Despite threats to public health posed by the coronavirus disease, renamed covid-19, the government is optimistic of closing 2022 with 50 million insured Filipinos.
In an interview, Juan Paolo P. Roxas, Microinsurance Head at Insurance Commission (IC), said insuring 50 million Filipinos in two years is the fighting target of the government.
“It’s the mandate of the government — to ensure 50 million Filipinos by 2022. That’s achievable. The industry is very optimistic in reaching out, particularly to the grassroots,” Roxas told reporters.
“Our goal is to work with everybody. We are now moving to tap the untapped market this year,” he added.
Roxas said the coronavirus outbreak may not hurt the insurance industry given that “human health is just one of the aspects of the business.”
He said developments such as the virus outbreak and the recent eruption of the Taal Volcano last January would make Filipinos more aware of the importance of getting insurance cover.
He said threats to public health should also challenge the insurance industry to come up with new products that would address new and emerging needs.

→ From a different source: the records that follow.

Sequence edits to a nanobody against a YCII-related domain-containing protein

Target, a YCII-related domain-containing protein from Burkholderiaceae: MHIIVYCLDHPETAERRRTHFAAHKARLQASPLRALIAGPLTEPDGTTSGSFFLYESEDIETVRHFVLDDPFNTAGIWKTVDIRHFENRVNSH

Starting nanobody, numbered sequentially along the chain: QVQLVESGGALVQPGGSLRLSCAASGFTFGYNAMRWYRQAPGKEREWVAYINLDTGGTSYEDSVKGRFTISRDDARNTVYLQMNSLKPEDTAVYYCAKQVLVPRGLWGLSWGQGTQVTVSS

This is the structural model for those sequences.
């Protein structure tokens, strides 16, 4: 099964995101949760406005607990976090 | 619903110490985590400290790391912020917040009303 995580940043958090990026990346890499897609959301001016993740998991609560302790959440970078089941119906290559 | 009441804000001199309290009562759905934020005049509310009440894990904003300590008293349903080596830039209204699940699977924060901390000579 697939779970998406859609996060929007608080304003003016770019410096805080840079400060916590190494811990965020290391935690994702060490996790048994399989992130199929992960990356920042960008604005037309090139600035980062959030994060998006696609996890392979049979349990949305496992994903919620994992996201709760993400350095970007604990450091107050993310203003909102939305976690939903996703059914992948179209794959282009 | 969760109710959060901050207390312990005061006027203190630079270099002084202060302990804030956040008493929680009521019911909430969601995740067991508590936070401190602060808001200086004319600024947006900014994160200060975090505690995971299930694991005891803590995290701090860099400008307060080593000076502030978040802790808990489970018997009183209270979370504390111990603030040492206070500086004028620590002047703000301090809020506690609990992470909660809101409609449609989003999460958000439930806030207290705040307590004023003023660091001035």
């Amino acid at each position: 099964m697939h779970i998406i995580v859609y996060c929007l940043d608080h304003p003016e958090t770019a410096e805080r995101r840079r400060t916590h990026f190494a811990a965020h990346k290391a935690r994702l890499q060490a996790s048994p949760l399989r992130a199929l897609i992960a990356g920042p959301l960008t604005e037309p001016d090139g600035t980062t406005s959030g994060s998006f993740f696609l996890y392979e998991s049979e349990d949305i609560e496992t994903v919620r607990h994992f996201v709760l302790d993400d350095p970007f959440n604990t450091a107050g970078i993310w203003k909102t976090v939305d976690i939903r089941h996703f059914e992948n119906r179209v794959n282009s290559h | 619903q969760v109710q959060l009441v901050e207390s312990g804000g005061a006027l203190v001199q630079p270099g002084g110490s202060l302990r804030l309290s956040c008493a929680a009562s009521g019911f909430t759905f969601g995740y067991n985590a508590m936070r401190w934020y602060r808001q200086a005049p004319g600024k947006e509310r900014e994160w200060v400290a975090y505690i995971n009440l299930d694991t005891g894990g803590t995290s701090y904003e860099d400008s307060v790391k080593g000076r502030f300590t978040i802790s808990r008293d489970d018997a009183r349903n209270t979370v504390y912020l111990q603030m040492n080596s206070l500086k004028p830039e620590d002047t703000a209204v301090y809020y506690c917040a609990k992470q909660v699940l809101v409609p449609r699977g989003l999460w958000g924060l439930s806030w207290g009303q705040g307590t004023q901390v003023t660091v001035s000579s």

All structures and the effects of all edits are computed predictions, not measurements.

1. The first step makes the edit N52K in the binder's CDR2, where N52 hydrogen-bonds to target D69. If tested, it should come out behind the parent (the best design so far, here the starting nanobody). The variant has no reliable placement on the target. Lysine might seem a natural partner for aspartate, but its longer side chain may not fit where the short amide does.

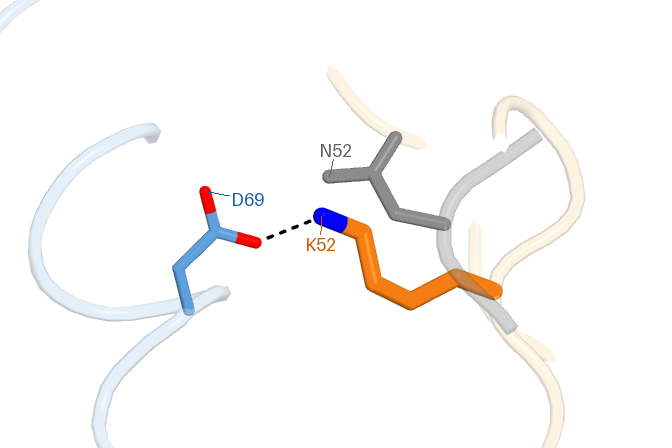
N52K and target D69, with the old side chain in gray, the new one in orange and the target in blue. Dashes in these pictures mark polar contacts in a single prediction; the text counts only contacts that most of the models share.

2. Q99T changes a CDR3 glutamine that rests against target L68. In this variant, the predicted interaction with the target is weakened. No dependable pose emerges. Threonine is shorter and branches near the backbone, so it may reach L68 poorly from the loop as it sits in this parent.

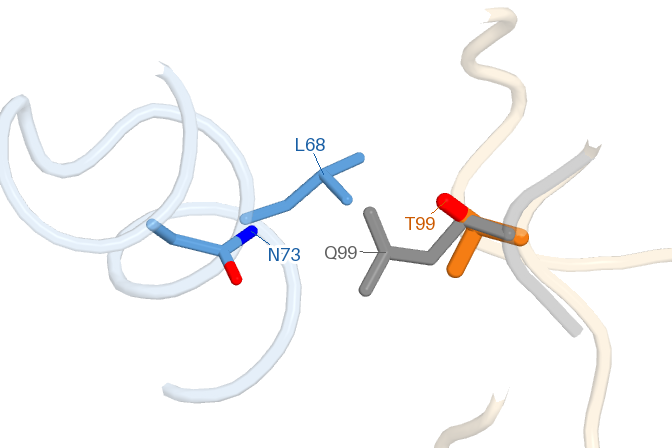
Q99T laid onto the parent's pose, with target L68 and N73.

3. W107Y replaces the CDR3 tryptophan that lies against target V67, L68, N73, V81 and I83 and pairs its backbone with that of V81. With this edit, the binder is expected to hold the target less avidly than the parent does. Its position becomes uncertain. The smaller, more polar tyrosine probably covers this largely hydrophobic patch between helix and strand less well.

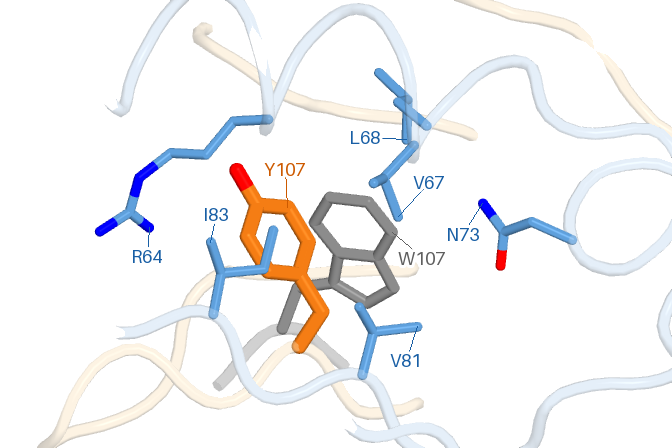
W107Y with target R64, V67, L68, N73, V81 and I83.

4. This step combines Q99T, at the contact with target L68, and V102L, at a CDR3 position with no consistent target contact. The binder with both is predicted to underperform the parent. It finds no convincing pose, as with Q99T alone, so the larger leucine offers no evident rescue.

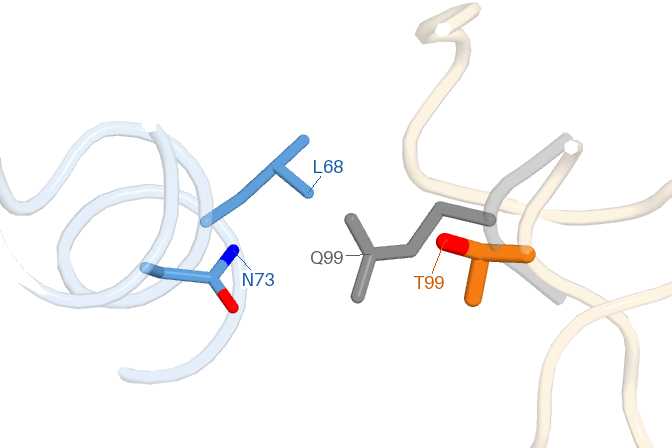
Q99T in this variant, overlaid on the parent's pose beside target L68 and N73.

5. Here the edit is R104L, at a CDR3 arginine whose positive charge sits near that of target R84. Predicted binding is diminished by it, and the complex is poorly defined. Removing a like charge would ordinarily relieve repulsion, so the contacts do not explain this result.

In a separate interview, Cebuana Lhuillier president and chief executive officer Jean Henri Lhuillier said the covid-19 outbreak is both a challenge and an opportunity for the insurance businesses.
Jonathan Batangan, first vice president and group head of Cebuana Lhuillier’s new venture Insurance Brokers Inc., said they will tap insurance partners to create new products that will provide coverage against epidemic outbreaks like covid-19.

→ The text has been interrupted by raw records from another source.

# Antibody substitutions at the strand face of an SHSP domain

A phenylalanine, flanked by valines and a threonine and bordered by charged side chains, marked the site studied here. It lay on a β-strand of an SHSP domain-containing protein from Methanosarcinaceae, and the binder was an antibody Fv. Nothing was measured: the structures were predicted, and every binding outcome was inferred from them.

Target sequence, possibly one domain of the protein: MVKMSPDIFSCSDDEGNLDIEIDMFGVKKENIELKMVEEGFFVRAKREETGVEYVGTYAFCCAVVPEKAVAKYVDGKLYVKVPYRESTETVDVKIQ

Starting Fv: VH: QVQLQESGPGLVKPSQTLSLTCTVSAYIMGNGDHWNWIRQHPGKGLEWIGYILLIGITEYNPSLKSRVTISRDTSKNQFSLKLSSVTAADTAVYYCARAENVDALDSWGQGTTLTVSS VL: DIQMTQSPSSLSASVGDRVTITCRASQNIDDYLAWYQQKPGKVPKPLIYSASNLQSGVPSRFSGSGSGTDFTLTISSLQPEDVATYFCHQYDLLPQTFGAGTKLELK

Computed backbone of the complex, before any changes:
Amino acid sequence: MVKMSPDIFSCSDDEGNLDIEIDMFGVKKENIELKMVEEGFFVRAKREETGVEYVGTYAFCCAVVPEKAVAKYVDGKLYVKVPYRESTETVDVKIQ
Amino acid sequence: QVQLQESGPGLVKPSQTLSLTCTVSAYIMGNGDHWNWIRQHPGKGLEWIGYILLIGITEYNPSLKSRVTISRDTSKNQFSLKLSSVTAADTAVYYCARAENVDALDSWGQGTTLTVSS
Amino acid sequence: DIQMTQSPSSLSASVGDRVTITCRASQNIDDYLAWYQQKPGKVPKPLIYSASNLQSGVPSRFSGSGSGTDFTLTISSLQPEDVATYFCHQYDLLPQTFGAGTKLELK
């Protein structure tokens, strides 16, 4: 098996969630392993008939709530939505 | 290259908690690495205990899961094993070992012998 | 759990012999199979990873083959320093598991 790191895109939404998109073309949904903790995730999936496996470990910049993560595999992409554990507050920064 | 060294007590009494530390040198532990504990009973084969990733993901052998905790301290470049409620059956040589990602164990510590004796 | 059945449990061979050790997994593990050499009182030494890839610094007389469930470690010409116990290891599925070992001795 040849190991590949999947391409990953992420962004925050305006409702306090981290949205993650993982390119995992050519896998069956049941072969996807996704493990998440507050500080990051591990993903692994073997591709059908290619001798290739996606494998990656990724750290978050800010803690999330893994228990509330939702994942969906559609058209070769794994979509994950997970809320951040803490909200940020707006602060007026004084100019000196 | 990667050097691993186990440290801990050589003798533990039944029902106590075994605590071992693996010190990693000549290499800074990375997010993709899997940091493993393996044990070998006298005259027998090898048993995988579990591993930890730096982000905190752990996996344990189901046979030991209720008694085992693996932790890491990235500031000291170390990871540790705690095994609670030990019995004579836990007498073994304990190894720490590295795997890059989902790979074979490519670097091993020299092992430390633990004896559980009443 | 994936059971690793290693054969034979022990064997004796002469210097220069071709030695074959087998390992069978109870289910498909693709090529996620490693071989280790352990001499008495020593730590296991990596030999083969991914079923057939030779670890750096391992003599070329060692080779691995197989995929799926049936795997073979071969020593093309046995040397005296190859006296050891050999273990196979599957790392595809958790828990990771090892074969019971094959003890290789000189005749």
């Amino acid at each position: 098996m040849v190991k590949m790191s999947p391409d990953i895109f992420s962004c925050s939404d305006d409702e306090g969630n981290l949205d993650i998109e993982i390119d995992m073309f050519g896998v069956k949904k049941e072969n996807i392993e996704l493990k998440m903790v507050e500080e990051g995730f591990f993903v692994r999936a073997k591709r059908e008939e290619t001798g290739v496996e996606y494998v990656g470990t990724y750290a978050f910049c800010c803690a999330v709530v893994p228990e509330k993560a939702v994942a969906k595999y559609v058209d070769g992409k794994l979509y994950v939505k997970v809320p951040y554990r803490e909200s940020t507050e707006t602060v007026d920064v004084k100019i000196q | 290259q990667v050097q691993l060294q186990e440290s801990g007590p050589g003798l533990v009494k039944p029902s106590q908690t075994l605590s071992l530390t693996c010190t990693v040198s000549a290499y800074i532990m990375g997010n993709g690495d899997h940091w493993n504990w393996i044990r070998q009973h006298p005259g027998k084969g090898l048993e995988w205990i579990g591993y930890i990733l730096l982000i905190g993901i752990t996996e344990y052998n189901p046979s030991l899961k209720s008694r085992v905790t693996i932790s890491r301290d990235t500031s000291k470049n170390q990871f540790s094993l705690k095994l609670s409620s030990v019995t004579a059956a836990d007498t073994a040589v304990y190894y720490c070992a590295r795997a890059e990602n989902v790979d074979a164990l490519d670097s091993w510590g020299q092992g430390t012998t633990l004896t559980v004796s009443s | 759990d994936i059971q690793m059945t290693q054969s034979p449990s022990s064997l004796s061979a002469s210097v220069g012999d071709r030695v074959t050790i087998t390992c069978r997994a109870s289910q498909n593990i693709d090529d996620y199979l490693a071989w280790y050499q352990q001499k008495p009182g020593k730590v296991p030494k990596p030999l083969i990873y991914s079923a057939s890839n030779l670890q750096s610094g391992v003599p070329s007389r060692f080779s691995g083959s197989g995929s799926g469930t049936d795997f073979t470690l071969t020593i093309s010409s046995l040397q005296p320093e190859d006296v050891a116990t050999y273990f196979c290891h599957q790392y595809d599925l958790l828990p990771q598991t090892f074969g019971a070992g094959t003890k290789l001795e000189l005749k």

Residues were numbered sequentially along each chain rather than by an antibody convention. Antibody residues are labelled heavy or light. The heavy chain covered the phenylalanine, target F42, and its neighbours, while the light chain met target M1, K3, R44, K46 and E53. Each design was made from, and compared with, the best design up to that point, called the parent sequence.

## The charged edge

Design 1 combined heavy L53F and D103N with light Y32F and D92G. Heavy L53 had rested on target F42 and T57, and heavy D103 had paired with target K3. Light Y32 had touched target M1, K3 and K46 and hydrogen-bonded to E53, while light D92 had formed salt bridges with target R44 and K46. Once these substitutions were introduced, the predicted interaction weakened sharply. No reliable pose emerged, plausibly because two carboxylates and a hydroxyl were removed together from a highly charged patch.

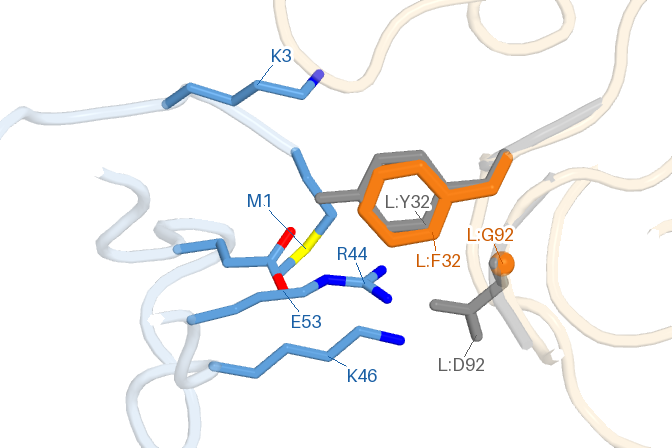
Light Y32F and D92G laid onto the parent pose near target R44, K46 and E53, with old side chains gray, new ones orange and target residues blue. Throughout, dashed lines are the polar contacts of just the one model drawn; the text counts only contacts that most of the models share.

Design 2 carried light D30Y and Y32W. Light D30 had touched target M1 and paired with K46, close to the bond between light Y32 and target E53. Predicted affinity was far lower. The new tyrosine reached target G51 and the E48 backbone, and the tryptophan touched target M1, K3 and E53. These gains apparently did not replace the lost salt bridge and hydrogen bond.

The IC has yet to release full-year data on the industry’s performance in 2019. But as of the third quarter that year, some 40 million Filipinos have already been insured.

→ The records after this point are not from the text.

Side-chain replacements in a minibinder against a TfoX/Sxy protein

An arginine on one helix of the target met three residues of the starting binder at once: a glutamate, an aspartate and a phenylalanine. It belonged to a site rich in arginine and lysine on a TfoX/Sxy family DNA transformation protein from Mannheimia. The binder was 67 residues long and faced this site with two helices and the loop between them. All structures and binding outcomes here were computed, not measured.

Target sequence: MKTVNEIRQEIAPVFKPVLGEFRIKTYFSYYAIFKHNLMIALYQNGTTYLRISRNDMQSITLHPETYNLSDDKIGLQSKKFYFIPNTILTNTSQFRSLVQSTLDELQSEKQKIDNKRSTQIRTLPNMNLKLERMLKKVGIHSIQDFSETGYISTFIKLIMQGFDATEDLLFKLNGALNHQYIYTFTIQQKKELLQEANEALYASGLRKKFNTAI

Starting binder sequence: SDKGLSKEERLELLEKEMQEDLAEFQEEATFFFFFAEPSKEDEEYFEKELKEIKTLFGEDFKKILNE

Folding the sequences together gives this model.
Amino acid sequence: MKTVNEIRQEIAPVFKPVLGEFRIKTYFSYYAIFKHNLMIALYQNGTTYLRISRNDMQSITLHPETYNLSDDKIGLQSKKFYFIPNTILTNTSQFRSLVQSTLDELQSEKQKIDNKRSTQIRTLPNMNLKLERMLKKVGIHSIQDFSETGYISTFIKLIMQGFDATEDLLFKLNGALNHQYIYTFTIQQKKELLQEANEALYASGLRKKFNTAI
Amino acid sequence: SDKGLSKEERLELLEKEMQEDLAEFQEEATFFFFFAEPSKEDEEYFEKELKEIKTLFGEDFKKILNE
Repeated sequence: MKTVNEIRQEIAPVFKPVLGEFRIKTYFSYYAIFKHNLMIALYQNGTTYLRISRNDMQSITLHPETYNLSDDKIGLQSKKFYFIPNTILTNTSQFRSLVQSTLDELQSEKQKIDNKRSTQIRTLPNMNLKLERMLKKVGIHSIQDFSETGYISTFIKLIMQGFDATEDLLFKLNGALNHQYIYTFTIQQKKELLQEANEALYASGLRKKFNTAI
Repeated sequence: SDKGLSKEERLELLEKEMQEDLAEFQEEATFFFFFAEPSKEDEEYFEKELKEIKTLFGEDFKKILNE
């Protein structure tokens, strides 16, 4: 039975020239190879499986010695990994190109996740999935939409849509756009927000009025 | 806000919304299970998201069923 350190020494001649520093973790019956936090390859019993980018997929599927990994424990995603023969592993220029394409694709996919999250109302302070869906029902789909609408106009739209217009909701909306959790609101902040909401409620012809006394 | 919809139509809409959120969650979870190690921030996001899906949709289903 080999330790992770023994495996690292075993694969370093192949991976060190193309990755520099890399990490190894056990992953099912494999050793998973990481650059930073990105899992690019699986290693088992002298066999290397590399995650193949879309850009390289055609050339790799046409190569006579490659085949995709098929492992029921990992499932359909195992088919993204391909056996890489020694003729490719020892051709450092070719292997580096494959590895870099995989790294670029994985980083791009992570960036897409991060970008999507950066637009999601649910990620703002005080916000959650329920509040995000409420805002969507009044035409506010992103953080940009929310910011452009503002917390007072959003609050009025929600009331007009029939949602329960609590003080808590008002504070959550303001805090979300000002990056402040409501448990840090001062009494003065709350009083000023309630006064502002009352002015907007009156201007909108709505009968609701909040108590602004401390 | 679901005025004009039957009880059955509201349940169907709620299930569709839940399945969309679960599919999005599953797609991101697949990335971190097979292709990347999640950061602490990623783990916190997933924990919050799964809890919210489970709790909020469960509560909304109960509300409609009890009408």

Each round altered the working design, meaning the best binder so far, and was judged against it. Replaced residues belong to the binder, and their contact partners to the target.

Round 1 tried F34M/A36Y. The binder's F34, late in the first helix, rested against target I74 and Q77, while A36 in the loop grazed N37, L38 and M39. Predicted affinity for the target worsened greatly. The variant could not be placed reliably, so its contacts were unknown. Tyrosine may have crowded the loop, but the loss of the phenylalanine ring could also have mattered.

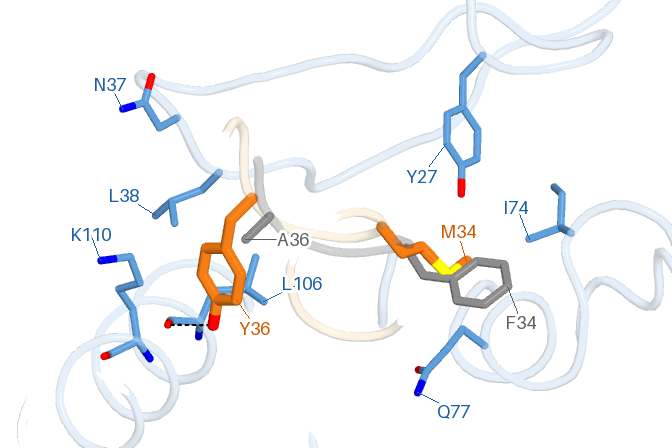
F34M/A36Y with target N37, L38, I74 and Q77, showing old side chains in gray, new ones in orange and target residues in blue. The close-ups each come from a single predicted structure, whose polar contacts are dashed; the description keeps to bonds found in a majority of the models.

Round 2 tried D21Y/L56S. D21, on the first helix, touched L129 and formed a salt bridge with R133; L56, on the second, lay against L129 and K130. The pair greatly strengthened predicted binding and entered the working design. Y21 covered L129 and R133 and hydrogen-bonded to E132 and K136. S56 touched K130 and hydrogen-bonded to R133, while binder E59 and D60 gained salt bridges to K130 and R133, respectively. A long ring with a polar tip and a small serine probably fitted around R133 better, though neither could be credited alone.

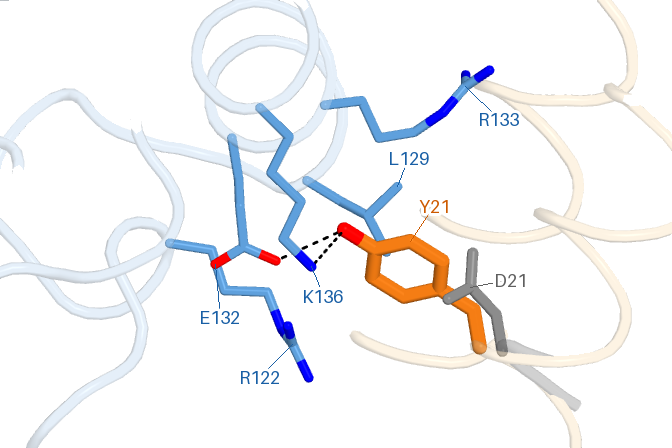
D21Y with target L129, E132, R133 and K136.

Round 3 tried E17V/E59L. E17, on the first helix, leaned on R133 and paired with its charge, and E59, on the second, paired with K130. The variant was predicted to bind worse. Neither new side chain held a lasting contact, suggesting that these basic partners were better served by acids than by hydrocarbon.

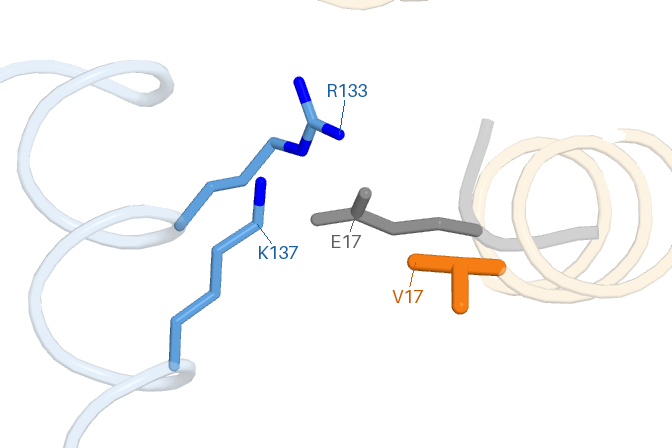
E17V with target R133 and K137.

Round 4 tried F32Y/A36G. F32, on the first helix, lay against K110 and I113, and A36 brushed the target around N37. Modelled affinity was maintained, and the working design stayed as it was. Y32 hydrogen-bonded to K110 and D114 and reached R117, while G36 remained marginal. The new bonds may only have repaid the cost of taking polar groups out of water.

“We are optimistic and quite confident that by the year 2022, if things are steady just the way they are, we can hit the target. That means we have to onboard five million Filipinos a year,” Roxas stressed.
As of end-September, premium income soared 32.67 percent to P224.97 billion in three years — that’s a 2.768 percent increase from P218.91 billion in the same period in 2018.
Before this, premium income totaled P181.51 billion and P169.56 billion in the third quarter of 2017 and 2016, respectively.
Data showed life-sector premiums accounted for the bulk of 2019 premiums at P172.05 billion as of end-September while the nonlife sector contributed P44.02 billion in net premium written.
In 2016, the IC released microinsurance frameworks for agriculture, the health, and pre-need products to make the Philippines a microinsurance model in the region.